Task goal -
Copy out the lines of the records below, and only those lines, from the one with "Researcher: What affinity" through the one with "Modeller: None to", exactly as they appear.

##### Input #####

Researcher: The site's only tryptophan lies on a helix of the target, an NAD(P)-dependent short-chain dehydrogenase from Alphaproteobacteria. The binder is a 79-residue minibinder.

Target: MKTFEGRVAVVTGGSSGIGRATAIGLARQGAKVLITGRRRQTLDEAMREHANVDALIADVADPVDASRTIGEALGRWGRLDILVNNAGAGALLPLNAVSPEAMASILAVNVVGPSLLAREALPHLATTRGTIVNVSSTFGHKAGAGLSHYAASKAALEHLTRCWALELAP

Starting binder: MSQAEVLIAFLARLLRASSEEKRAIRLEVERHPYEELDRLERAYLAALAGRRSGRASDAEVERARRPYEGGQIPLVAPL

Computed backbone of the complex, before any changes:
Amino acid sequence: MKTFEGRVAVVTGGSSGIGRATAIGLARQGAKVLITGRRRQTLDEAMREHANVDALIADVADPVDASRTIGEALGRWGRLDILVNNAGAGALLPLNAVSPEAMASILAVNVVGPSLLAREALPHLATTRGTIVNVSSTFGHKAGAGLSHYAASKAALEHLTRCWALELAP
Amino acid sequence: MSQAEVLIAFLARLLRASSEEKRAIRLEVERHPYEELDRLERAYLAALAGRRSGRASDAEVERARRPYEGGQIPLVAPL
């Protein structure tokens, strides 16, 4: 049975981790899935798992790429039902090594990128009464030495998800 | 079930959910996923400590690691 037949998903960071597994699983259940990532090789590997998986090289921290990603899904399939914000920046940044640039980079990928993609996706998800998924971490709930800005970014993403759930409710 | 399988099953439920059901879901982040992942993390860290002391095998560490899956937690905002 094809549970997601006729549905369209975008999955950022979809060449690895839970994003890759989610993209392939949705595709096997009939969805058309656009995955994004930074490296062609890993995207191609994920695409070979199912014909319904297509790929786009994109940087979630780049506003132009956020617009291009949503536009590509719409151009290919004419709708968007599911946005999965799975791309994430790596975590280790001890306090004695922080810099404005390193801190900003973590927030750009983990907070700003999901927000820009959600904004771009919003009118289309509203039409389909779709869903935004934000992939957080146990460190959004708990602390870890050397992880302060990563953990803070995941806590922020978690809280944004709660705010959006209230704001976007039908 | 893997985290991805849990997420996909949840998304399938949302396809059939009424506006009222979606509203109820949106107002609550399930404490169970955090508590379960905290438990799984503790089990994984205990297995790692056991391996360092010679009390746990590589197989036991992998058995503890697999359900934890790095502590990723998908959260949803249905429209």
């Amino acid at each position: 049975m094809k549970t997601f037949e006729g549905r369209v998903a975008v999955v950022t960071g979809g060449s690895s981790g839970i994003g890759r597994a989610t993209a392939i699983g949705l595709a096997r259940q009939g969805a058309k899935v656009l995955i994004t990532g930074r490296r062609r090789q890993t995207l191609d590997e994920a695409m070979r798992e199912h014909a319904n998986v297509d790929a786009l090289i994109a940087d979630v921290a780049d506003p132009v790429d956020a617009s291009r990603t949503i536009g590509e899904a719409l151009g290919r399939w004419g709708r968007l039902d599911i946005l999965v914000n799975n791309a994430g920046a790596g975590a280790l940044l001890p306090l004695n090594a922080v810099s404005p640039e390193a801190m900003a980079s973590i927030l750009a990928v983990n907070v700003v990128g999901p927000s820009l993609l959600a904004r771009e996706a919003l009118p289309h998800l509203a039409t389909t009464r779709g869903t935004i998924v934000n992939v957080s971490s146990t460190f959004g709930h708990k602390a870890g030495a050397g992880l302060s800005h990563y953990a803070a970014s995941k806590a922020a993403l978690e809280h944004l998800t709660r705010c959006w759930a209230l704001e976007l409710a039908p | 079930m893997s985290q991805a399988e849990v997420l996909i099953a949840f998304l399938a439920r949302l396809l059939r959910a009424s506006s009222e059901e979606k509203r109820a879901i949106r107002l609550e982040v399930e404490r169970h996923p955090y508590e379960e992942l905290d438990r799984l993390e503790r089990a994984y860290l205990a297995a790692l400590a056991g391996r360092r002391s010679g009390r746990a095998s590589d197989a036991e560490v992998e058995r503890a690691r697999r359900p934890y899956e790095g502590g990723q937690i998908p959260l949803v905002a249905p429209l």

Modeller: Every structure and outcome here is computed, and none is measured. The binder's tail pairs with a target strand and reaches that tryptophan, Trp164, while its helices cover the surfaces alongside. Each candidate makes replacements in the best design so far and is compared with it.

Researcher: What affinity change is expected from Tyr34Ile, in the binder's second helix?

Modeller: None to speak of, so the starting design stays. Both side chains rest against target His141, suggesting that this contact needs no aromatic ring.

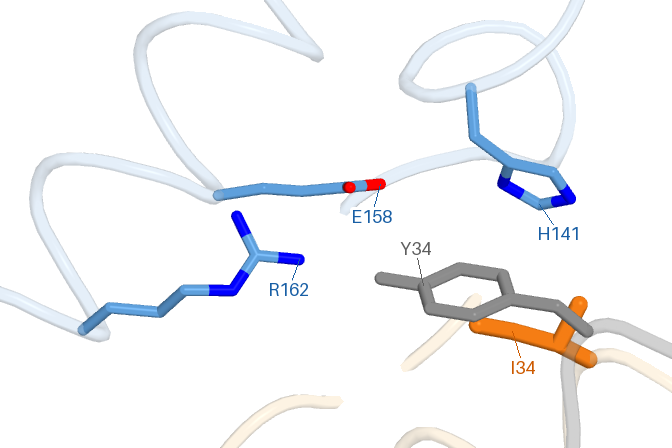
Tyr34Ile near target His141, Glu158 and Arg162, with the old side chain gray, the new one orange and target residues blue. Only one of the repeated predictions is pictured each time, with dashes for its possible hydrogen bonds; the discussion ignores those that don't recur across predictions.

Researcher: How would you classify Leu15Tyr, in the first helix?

#####

Solution to this task -
Researcher: What affinity change is expected from Tyr34Ile, in the binder's second helix?

Modeller: None to speak of, so the starting design stays. Both side chains rest against target His141, suggesting that this contact needs no aromatic ring.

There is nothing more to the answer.